空調設備のトラブル50⑬
2021年11月08日
- 6.空調機械室まわりのトラブル
(35)騒音は立つと寝るでは大違い-熱源機械室直上のホテル客室での騒音トラブル=
- 上記の状況で、うるさくて眠られないというクレームが発生した。
(コメント①)原因は、やってはいけない事例のオンパレードで、参考の為列挙する。
- 原因①:熱源機械室の騒音が床を透過して客室に伝わった。
- 客室床のスラブ厚が150mmしかなかった。
- 機械室天井が、二重天井でなかった。
- 機械室天井壁に吸音処理がなされておらず、壁・床での反射で騒音レベルが高まった。
- 原因②:熱源機器の振動が躯体に伝わり、客室内に騒音として出た。
- 冷凍機・ボイラの防振がなされていなかった。
- 機械室内の配管が防振釣りになっていなかった。
- 冷却水配管の壁貫通部が、モルタルで直接埋め戻されていた。
- 対策:機器類、配管の防振の他、鉛板をサンドイッチしたボードを天井に貼った。
(コメント②)上記対策でどの程度騒音が緩和されたかは数値がないので不明である。
本項の解説では、機械室からの騒音伝達について詳しく書かれているが、隣接に関しては若干判断が甘い。サッシの遮音性が向上している現在では音については要注意である。
ホテルやマンションでの居室は機械室とは絶対に隣接(上下も)させてはいけない。
尚、立っているときには気にならない騒音・振動も、寝て枕に耳をつけると気になるという指摘は知っておくべきことである。
(36)クレーム減らしは金次第-超高層ビル中間機械室の防振対策-
- 超高層ビル中間機械室の直上・直下階が、環境条件の厳しい諸室のため防振対策費が過大となり、オーナーとの間で予算設定上のトラブルになったが、中間階機械室に熱源機器を設置することが総合的に最も有利であることを了解してもらった。

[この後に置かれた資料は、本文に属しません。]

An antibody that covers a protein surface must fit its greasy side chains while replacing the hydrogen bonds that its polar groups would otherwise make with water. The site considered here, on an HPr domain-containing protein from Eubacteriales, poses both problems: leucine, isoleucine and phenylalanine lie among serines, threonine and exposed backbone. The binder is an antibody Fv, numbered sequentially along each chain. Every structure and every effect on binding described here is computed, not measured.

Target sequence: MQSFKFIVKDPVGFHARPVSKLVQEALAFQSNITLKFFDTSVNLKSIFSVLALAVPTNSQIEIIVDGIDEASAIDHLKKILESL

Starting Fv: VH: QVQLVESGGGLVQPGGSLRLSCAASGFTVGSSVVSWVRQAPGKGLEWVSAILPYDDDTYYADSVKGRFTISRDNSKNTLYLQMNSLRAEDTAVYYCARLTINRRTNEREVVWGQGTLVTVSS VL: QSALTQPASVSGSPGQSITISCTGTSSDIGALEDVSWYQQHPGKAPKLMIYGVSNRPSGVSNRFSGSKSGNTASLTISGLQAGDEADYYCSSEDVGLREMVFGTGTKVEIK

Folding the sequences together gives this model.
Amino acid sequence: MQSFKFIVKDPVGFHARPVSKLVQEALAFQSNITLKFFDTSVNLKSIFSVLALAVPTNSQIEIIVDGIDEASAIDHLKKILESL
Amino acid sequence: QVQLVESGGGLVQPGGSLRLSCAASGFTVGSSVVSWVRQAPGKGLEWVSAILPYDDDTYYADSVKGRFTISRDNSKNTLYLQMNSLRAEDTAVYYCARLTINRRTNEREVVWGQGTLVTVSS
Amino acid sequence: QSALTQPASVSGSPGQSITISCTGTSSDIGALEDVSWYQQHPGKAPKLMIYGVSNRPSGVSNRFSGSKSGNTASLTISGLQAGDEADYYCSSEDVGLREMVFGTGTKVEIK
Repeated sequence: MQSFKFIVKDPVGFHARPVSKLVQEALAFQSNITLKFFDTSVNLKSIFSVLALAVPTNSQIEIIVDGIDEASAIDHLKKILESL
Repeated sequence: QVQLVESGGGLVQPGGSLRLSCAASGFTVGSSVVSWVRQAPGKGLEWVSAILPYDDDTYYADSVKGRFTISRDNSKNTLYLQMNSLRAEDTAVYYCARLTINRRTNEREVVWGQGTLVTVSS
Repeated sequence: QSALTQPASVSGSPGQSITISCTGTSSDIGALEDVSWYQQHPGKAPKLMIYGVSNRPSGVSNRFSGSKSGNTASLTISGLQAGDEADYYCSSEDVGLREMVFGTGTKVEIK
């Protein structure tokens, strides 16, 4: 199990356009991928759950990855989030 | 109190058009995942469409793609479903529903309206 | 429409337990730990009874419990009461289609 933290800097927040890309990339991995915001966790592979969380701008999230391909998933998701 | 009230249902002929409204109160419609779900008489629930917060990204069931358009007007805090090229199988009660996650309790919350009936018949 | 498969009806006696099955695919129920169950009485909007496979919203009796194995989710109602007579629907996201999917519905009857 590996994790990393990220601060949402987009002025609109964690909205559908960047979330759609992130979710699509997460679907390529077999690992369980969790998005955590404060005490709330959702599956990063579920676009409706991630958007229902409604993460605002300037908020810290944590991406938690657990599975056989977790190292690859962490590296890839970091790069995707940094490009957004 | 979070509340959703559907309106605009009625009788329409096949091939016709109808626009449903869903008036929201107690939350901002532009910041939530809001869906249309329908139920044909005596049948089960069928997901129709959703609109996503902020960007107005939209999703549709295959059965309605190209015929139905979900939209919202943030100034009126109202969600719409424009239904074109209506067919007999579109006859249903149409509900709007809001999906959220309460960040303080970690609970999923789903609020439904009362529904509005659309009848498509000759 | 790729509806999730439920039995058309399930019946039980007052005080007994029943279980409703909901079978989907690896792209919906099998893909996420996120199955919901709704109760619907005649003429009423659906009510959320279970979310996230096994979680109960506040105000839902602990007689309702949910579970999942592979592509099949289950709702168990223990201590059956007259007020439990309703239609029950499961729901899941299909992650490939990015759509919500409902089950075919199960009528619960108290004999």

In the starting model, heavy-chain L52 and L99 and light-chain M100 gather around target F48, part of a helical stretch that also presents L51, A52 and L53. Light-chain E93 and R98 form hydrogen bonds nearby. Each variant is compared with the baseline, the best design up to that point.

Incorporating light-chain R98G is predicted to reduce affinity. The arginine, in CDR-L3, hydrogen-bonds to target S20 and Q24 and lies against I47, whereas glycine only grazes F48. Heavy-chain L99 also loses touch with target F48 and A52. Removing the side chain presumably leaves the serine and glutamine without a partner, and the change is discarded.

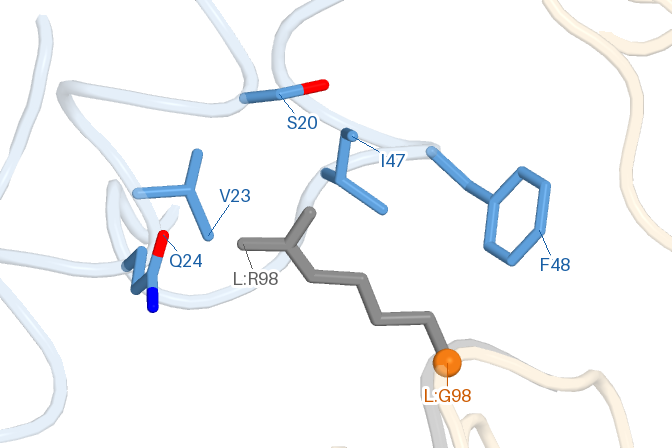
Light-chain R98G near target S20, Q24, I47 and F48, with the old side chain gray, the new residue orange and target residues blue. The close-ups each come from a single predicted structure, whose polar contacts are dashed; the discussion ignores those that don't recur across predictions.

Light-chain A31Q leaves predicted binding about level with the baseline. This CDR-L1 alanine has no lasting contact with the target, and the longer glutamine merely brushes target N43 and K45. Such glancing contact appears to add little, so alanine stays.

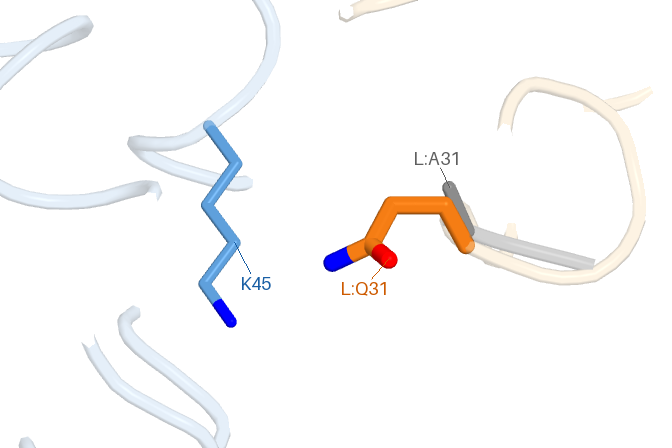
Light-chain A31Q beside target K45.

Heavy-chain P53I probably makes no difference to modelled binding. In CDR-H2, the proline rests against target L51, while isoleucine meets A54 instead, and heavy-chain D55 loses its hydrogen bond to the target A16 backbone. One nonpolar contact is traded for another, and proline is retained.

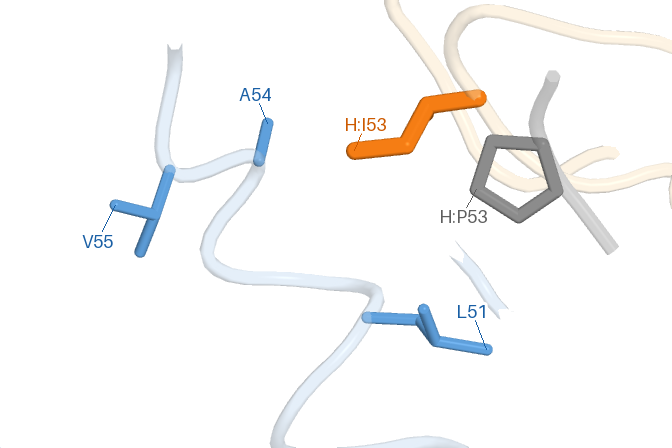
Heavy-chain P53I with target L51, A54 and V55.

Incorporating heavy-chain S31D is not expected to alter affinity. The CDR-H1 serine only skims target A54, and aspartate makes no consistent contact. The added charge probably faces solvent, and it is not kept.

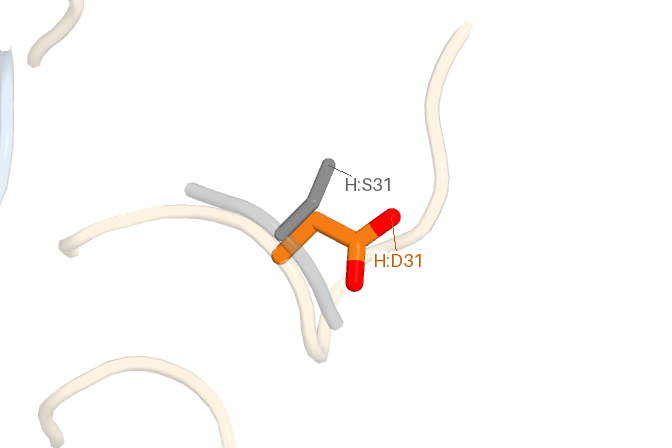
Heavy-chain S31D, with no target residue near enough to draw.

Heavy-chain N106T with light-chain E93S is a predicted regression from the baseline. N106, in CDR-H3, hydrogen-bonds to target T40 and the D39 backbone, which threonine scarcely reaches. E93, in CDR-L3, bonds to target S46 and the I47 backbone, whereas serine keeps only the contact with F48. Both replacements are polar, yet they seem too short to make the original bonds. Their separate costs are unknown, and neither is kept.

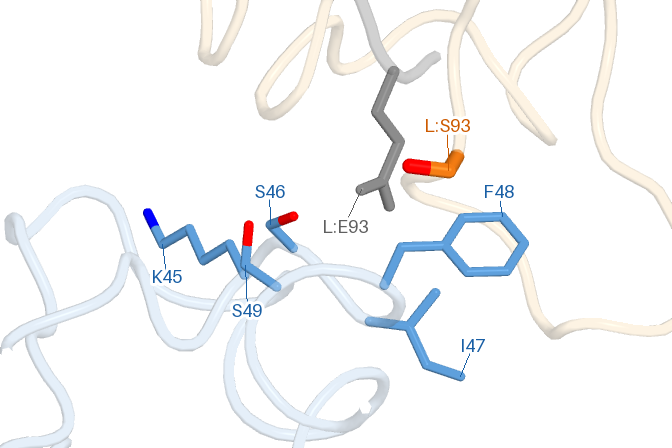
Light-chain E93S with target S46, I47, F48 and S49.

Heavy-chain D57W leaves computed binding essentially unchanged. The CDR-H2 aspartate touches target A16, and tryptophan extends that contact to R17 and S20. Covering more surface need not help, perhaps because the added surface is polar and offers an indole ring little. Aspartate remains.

- 解説では、設備的配慮だけでなく、建築的配慮の必要性について述べているだけでなく、防振設計の基本フロー図や振動・騒音の許容量の表なども示されている。
(37)隙間が損なう遮音性-ホール隣接機械室の遮音性能不足-
- 室内許容騒音NC35の条件のホールで、パッケージ型空調機運転時にうるさいというクレームになった。室内騒音を測定したところ、NC40であった。ダクト系の消音を十分に行ったが、室内騒音は下がらなかった。
- 原因は、空調機室がホールに隣接しており、隔壁はブロック造(!)であった。
- 対策としては隔壁の遮音能力を高めるため、内貼り吸音材を除去してモルタルを塗った。
- 解説では、騒音の発生原因と室内を静寂にする方策について述べている他、建築材料の概略透過損失図や、騒音防止設計フローチャートも掲載されている。
(コメント)これもオソマツな事例である。機械室位置をホールから話すことをはじめとして、このような配慮不足の場合は設備設計者が建築設計者に改善提案をすべきである。